*WORK REQUEST*:
Each image should be skipped while the records are restated word for word.

Stored items
○ ○ ○ ○ ○

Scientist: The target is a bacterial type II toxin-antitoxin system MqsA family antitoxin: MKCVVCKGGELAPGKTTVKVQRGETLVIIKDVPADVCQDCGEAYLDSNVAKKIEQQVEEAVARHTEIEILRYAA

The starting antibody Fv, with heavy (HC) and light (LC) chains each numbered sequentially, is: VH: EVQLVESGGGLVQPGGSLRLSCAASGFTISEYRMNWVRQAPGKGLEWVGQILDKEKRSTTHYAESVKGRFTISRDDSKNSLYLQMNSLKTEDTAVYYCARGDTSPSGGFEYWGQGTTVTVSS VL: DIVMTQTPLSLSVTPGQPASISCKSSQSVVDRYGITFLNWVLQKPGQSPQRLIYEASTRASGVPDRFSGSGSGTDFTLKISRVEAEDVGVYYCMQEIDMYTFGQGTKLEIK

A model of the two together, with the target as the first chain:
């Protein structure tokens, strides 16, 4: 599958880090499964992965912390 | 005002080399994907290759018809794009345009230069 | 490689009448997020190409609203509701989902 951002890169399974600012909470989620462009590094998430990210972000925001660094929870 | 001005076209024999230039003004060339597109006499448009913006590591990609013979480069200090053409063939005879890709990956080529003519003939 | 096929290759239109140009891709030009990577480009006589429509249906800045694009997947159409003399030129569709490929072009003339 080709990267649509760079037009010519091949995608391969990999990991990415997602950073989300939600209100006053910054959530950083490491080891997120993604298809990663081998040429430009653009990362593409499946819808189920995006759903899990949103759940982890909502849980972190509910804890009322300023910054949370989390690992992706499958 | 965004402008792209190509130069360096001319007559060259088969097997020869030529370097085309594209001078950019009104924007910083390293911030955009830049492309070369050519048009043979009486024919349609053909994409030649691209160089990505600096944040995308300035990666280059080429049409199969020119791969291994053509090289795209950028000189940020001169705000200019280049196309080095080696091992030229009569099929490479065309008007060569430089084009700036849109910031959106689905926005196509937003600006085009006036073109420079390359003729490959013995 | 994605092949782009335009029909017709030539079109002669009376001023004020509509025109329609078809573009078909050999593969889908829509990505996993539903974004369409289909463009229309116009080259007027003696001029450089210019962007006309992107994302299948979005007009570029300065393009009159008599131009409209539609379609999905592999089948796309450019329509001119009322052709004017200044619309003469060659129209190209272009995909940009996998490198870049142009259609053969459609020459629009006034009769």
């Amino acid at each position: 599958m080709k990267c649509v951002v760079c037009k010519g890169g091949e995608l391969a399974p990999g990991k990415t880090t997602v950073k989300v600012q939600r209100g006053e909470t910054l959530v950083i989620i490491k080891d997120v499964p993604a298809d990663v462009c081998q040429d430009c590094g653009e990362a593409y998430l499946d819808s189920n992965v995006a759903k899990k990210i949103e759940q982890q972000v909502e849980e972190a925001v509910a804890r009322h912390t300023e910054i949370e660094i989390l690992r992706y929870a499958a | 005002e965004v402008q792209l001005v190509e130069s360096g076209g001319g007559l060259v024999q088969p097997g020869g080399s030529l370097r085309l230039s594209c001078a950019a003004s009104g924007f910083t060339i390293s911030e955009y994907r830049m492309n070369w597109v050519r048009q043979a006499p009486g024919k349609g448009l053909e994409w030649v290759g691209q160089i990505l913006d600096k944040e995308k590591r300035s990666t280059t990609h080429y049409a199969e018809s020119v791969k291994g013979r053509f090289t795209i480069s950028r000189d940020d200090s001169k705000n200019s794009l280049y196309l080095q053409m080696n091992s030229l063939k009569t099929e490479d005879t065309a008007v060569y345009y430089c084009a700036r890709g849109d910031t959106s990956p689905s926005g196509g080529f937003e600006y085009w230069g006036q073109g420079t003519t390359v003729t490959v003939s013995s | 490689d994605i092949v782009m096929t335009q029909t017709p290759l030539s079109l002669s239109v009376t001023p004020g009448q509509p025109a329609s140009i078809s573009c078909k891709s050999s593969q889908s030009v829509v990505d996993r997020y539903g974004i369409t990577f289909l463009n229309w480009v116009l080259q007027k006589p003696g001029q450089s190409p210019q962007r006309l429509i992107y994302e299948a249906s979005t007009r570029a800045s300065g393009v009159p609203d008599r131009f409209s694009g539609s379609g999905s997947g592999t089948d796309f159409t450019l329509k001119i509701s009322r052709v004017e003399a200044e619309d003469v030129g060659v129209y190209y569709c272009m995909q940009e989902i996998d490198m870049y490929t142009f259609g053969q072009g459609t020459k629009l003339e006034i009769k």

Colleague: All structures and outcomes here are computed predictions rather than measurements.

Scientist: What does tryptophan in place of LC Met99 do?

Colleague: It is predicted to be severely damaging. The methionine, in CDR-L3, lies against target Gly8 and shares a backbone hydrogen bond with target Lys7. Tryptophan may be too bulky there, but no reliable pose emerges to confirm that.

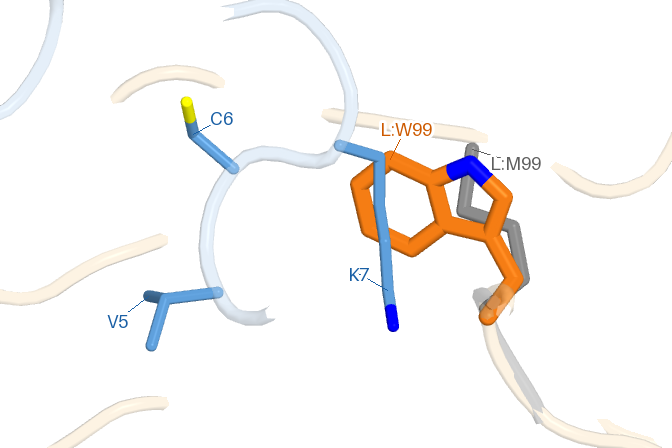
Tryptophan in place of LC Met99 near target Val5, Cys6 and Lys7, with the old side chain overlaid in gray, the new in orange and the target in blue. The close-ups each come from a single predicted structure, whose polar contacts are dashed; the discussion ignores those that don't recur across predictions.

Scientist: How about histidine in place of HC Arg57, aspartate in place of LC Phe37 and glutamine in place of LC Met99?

○ ○ ○ ○ ○

*RESPONSE TO THIS EXERCISE*:
Scientist: The target is a bacterial type II toxin-antitoxin system MqsA family antitoxin: MKCVVCKGGELAPGKTTVKVQRGETLVIIKDVPADVCQDCGEAYLDSNVAKKIEQQVEEAVARHTEIEILRYAA

The starting antibody Fv, with heavy (HC) and light (LC) chains each numbered sequentially, is: VH: EVQLVESGGGLVQPGGSLRLSCAASGFTISEYRMNWVRQAPGKGLEWVGQILDKEKRSTTHYAESVKGRFTISRDDSKNSLYLQMNSLKTEDTAVYYCARGDTSPSGGFEYWGQGTTVTVSS VL: DIVMTQTPLSLSVTPGQPASISCKSSQSVVDRYGITFLNWVLQKPGQSPQRLIYEASTRASGVPDRFSGSGSGTDFTLKISRVEAEDVGVYYCMQEIDMYTFGQGTKLEIK

A model of the two together, with the target as the first chain:
């Protein structure tokens, strides 16, 4: 599958880090499964992965912390 | 005002080399994907290759018809794009345009230069 | 490689009448997020190409609203509701989902 951002890169399974600012909470989620462009590094998430990210972000925001660094929870 | 001005076209024999230039003004060339597109006499448009913006590591990609013979480069200090053409063939005879890709990956080529003519003939 | 096929290759239109140009891709030009990577480009006589429509249906800045694009997947159409003399030129569709490929072009003339 080709990267649509760079037009010519091949995608391969990999990991990415997602950073989300939600209100006053910054959530950083490491080891997120993604298809990663081998040429430009653009990362593409499946819808189920995006759903899990949103759940982890909502849980972190509910804890009322300023910054949370989390690992992706499958 | 965004402008792209190509130069360096001319007559060259088969097997020869030529370097085309594209001078950019009104924007910083390293911030955009830049492309070369050519048009043979009486024919349609053909994409030649691209160089990505600096944040995308300035990666280059080429049409199969020119791969291994053509090289795209950028000189940020001169705000200019280049196309080095080696091992030229009569099929490479065309008007060569430089084009700036849109910031959106689905926005196509937003600006085009006036073109420079390359003729490959013995 | 994605092949782009335009029909017709030539079109002669009376001023004020509509025109329609078809573009078909050999593969889908829509990505996993539903974004369409289909463009229309116009080259007027003696001029450089210019962007006309992107994302299948979005007009570029300065393009009159008599131009409209539609379609999905592999089948796309450019329509001119009322052709004017200044619309003469060659129209190209272009995909940009996998490198870049142009259609053969459609020459629009006034009769």
């Amino acid at each position: 599958m080709k990267c649509v951002v760079c037009k010519g890169g091949e995608l391969a399974p990999g990991k990415t880090t997602v950073k989300v600012q939600r209100g006053e909470t910054l959530v950083i989620i490491k080891d997120v499964p993604a298809d990663v462009c081998q040429d430009c590094g653009e990362a593409y998430l499946d819808s189920n992965v995006a759903k899990k990210i949103e759940q982890q972000v909502e849980e972190a925001v509910a804890r009322h912390t300023e910054i949370e660094i989390l690992r992706y929870a499958a | 005002e965004v402008q792209l001005v190509e130069s360096g076209g001319g007559l060259v024999q088969p097997g020869g080399s030529l370097r085309l230039s594209c001078a950019a003004s009104g924007f910083t060339i390293s911030e955009y994907r830049m492309n070369w597109v050519r048009q043979a006499p009486g024919k349609g448009l053909e994409w030649v290759g691209q160089i990505l913006d600096k944040e995308k590591r300035s990666t280059t990609h080429y049409a199969e018809s020119v791969k291994g013979r053509f090289t795209i480069s950028r000189d940020d200090s001169k705000n200019s794009l280049y196309l080095q053409m080696n091992s030229l063939k009569t099929e490479d005879t065309a008007v060569y345009y430089c084009a700036r890709g849109d910031t959106s990956p689905s926005g196509g080529f937003e600006y085009w230069g006036q073109g420079t003519t390359v003729t490959v003939s013995s | 490689d994605i092949v782009m096929t335009q029909t017709p290759l030539s079109l002669s239109v009376t001023p004020g009448q509509p025109a329609s140009i078809s573009c078909k891709s050999s593969q889908s030009v829509v990505d996993r997020y539903g974004i369409t990577f289909l463009n229309w480009v116009l080259q007027k006589p003696g001029q450089s190409p210019q962007r006309l429509i992107y994302e299948a249906s979005t007009r570029a800045s300065g393009v009159p609203d008599r131009f409209s694009g539609s379609g999905s997947g592999t089948d796309f159409t450019l329509k001119i509701s009322r052709v004017e003399a200044e619309d003469v030129g060659v129209y190209y569709c272009m995909q940009e989902i996998d490198m870049y490929t142009f259609g053969q072009g459609t020459k629009l003339e006034i009769k």

Colleague: All structures and outcomes here are computed predictions rather than measurements.

Scientist: What does tryptophan in place of LC Met99 do?

Colleague: It is predicted to be severely damaging. The methionine, in CDR-L3, lies against target Gly8 and shares a backbone hydrogen bond with target Lys7. Tryptophan may be too bulky there, but no reliable pose emerges to confirm that.

Tryptophan in place of LC Met99 near target Val5, Cys6 and Lys7, with the old side chain overlaid in gray, the new in orange and the target in blue. The close-ups each come from a single predicted structure, whose polar contacts are dashed; the discussion ignores those that don't recur across predictions.

Scientist: How about histidine in place of HC Arg57, aspartate in place of LC Phe37 and glutamine in place of LC Met99?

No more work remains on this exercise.